Dovey stood and maneuvered her desk to face mine, and it made an awful scrapping sound on the tile, making me draw up more. I froze and sucked in, preparing myself. From the moment I’d met her, I’d decided she wasn’t the kind of girl who made a guy catch his breath, yet I always did. Or maybe all males did, and I was just lying to myself. Either way, guys watched her, desired her—that was obvious from the way their heads moved when her body glided by. She didn’t care about them and that was part of her sexy factor. She didn’t put on airs or pretend to have the latest Louis Vuitton bag, yet she carried herself like a rich girl.
From across the row, Sebastian waggled his eyebrows at me, nudging his head at Dovey. For once, I wasn’t in the mood for his jokes.
He whistled under his breath. “Damn. Looks like you got lucky,” he said to me.
“Hello. I’m not deaf,” Dovey said, face taut.
“Sorry. Rude, huh?” he said to her, an engaging smile working his face.
She dipped her shoulders in an elegant shrug, doodling on a piece of paper.
He cleared his throat. “Most know me…’cause I’m that kind of guy…but in case you don’t, I’m Sebastian Tate.” He looked around the room expectantly. “You’d really think there’d be a drum roll or something when I say my name.”
She rolled her eyes and drew a heart, coloring in a jagged crack down the middle.
He grinned, not giving up. “And this should come as no surprise, but I’m a big deal here,” he said. ”And you aren’t even listening, which is crazy ‘cause you are gorgeous. Why have we never talked before?”
She graced him with brief glance and quirked an eyebrow. “I’m Dovey Beckham. You’re new this year, right?”
“Yeah. Wanna show me around sometime? I hear there’s some study carrels in the back of the library I’ve never seen. It might be dark though. You’d have to hold my hand.” He winked at her and her mouth twitched, making my chest tight.
Everyone loved Sebastian. No doubt, she would too.
He needed to chill with the flirting.
“She’s a ballerina,” I blurted for no apparent reason.
Sebastian shifted his eyes at me, a gleam of surprise there. That boy saw way too much, and I’d hear about it later. “That so? I’d love to hear more.”
“This is stupid,” I remarked, sounding surly. I eyed him, biting my tongue, wanting to tell him to back the hell up and go talk to Emma. Dovey was my partner, not his.
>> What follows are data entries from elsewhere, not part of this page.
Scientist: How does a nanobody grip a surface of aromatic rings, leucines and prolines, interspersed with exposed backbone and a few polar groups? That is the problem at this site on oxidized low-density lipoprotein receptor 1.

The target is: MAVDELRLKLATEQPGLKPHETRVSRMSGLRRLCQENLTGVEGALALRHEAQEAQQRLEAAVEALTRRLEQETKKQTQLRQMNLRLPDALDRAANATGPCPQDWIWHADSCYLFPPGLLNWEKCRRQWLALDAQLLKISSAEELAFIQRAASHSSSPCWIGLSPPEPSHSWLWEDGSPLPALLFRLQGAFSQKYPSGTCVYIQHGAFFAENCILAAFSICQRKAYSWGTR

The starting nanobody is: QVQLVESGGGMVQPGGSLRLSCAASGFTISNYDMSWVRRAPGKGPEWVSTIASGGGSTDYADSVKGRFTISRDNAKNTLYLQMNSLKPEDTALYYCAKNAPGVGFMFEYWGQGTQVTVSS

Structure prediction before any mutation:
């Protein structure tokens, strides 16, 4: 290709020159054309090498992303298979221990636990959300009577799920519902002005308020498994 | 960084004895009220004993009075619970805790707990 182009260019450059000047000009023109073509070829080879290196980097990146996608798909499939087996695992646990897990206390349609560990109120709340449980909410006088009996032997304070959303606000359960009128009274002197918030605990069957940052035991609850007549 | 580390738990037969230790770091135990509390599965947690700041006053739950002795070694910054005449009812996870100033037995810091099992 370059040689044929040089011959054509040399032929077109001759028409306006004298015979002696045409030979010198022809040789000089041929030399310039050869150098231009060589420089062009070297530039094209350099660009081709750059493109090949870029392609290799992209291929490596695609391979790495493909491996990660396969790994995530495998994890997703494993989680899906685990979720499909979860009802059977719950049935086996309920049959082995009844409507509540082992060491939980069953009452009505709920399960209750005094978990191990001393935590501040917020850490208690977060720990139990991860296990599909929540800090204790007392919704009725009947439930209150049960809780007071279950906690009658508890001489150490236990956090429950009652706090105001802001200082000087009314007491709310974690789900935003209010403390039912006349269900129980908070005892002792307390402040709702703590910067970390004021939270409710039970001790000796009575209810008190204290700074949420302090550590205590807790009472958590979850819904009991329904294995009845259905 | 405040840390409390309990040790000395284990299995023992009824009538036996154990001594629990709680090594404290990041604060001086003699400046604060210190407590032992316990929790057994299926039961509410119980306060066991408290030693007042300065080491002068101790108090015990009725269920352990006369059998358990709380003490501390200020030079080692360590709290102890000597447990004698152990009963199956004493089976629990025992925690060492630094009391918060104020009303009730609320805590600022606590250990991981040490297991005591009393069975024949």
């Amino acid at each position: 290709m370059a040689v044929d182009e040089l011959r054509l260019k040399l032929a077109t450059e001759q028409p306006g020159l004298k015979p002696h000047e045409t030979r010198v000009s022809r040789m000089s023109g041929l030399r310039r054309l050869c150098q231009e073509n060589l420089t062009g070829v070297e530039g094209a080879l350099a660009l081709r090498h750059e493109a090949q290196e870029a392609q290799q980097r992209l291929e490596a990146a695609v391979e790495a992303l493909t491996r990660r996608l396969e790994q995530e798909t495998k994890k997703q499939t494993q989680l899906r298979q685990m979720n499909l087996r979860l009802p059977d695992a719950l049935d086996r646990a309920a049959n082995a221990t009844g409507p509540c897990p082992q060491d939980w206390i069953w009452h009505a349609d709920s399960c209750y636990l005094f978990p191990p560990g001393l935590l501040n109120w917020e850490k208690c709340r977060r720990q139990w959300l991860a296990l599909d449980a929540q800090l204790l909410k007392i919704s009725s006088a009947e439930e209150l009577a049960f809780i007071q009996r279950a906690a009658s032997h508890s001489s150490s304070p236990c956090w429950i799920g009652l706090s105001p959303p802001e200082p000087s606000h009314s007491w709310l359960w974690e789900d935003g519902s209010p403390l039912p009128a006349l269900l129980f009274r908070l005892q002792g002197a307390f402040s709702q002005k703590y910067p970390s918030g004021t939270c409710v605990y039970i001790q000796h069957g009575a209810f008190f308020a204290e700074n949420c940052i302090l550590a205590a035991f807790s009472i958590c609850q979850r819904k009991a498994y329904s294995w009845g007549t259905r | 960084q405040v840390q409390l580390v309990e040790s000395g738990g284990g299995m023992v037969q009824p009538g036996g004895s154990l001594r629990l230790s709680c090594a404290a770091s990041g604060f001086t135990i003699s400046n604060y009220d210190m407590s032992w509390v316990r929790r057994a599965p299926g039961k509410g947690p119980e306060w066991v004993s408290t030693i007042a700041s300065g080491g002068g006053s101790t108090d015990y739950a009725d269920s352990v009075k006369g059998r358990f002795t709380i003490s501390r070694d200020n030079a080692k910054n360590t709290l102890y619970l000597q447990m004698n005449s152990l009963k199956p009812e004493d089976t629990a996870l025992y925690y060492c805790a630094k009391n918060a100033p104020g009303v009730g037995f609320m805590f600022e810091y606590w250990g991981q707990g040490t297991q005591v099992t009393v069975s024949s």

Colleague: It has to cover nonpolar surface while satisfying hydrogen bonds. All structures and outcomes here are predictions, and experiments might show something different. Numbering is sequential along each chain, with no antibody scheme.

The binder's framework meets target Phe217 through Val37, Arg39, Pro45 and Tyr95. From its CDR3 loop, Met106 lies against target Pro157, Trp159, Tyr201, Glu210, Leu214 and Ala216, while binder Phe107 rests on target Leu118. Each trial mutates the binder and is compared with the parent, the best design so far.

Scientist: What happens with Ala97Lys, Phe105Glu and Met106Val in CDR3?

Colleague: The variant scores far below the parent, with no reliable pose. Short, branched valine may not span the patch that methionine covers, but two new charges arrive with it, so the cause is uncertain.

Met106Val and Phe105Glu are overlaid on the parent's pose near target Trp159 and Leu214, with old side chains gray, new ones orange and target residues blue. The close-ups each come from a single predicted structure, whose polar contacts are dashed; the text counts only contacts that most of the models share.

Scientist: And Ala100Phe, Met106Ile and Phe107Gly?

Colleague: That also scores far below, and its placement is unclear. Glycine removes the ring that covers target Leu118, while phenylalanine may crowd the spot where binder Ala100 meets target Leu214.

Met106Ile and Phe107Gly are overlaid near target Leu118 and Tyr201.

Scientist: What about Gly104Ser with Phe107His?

“I find this whole class boring,” Emma said from her desk. I cast a lazy grin at her, encouraging her.
“You a good ballerina?” Sebastian asked Dovey.
Dovey fiddled with her notebook. “I’ve never been to an official academy, just a personal trainer and the dance school here, but I’m good enough to audition for a company, maybe get an apprenticeship. It’s my whole life.”
“Can I call you “tiny dancer”?” he said. “You know, like in the Elton John song?”
She arched a brow. “I know the song—and no.”
“Not with those legs anyway,” I murmured, immediately wishing I hadn’t when she glared at me head-on with those blue eyes.
What? They weren’t tiny; they were long and luscious and when she straddled…
“So, I take it you two know each other?” Sebastian asked, his eyes bouncing back and forth between us.
“Yes,” Dovey answered.
“No,” I said at the same time.
Sebastian laughed and scratched his head. “Which is it?”
Emma yawned delicately. “Oh, leave it. Can we get on with our interviewing now, Sebastian?”
And then it happened. She dredged up the past.
“I thought I knew him,” Dovey said, speaking to Sebastian, but with her eyes burning into mine. “But he turned out to be a liar.”